The Ottawa Citizen has been breaking some of the biggest Nortel stories, and their latest major effort is a report on the possible impending breakup of the company out of Chapter 11. The most tantalizing line in the story, to me, was this: "Among the possible acquirers of the Enterprise business are New Jersey-based Avaya, Siemens of Germany and a growing number of private equity firms."We knew about Avaya, Siemens, and one private equity firm, Golden Gate Capital. The interesting part is the "growing number" of private equity firms.

A lot of the discussion of the Enterprise unit sale has centered around the effect on customers if either Avaya or Siemens buys it--either acquisition would certainly complicate things for Nortel customers looking to plan their next generation migration path. Nortel product lines would almost certainly be phased out, even if they'd be supported for some period going forward.

A private equity buy--if it's by a firm without any other interests in the core communications platform business--would be much cleaner for Nortel customers. Golden Gate mostly fits this category; they own Aspect, so there'd be some rationalization in the contact center product line, but there'd be great incentive to strengthen the Nortel core communications platform going forward.
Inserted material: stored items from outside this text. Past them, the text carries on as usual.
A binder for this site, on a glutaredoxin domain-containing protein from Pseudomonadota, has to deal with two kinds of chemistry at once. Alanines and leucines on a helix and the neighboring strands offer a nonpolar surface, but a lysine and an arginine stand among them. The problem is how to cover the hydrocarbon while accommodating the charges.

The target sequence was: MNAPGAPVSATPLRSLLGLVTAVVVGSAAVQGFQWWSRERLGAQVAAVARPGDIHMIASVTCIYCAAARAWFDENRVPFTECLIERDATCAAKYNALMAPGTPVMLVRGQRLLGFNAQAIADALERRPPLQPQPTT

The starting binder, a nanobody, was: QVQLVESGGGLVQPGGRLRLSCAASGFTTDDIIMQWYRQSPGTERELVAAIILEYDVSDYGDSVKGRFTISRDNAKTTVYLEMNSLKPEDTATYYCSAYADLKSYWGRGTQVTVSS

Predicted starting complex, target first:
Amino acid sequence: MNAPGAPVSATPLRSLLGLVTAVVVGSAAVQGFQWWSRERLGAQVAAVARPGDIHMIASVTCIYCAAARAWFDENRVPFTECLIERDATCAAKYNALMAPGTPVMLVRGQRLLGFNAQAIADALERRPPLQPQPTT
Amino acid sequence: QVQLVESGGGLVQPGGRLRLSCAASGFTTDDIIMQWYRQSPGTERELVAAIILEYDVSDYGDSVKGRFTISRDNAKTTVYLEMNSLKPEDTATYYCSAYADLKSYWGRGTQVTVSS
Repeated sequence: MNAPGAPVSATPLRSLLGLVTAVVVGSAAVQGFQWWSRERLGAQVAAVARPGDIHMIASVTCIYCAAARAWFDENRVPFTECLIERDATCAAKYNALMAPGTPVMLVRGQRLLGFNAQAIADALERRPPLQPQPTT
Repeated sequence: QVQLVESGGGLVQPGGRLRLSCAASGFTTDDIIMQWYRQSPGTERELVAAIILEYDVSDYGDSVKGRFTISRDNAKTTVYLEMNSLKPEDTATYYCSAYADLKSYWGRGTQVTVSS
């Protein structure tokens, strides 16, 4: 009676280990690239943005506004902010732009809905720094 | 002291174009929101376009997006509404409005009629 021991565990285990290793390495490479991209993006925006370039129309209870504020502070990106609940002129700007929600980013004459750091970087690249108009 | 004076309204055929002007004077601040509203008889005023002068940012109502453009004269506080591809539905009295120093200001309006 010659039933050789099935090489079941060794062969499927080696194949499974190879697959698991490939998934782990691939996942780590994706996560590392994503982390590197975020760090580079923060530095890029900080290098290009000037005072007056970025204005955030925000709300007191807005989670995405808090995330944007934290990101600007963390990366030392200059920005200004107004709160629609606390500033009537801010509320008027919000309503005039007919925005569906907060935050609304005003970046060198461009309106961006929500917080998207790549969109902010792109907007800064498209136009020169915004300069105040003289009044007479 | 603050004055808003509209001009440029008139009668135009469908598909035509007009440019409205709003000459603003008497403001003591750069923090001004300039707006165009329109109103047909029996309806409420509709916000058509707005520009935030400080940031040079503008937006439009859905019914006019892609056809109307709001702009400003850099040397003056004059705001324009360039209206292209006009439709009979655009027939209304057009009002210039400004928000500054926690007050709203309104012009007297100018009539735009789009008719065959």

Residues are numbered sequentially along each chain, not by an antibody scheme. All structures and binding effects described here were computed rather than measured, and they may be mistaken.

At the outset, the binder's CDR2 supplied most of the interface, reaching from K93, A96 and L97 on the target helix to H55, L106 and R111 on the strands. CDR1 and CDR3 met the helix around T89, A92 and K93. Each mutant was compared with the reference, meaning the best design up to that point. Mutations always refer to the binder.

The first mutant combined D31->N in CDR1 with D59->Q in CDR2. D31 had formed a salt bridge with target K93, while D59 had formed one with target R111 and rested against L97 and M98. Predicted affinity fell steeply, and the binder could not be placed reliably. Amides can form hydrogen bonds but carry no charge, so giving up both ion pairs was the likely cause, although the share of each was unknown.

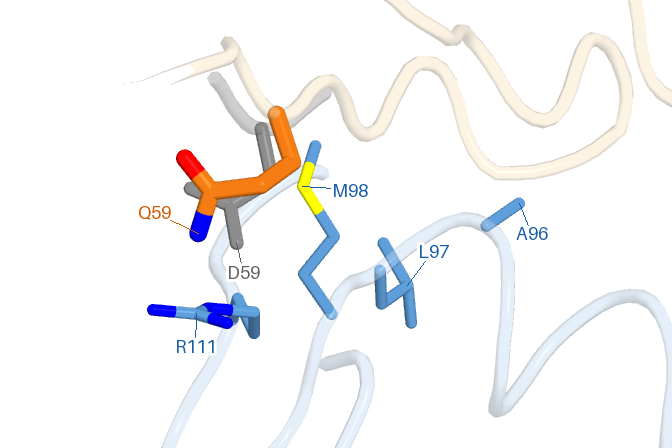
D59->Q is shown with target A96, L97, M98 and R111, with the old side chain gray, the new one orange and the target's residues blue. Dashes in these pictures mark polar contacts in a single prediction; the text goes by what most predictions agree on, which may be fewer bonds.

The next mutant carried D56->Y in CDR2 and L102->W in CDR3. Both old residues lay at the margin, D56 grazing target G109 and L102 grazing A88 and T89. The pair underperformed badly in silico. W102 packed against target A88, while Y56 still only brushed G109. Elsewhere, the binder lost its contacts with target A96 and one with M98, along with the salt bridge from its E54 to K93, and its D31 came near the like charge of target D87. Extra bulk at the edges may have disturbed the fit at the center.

Private equity could also invest heavily in R&D. The downside, of course, is that private equity firms tend to slash jobs. But then, so do acquirers whose markets overlap with Nortel's as much as Avaya's and Siemens' do.

Instead of slogging through potentially multiple years of product line rationalization and possible culture clashes that come with being acquired by a competitor, a private equity buy would offer the opportunity for the new owners to bring in a fresh management team focused clearly on the next generation of the industry. Avaya's the template here: Bring in a bunch of ex-Cisco managers, and put a stake firmly in the ground of social networking, collaboration and cloud computing.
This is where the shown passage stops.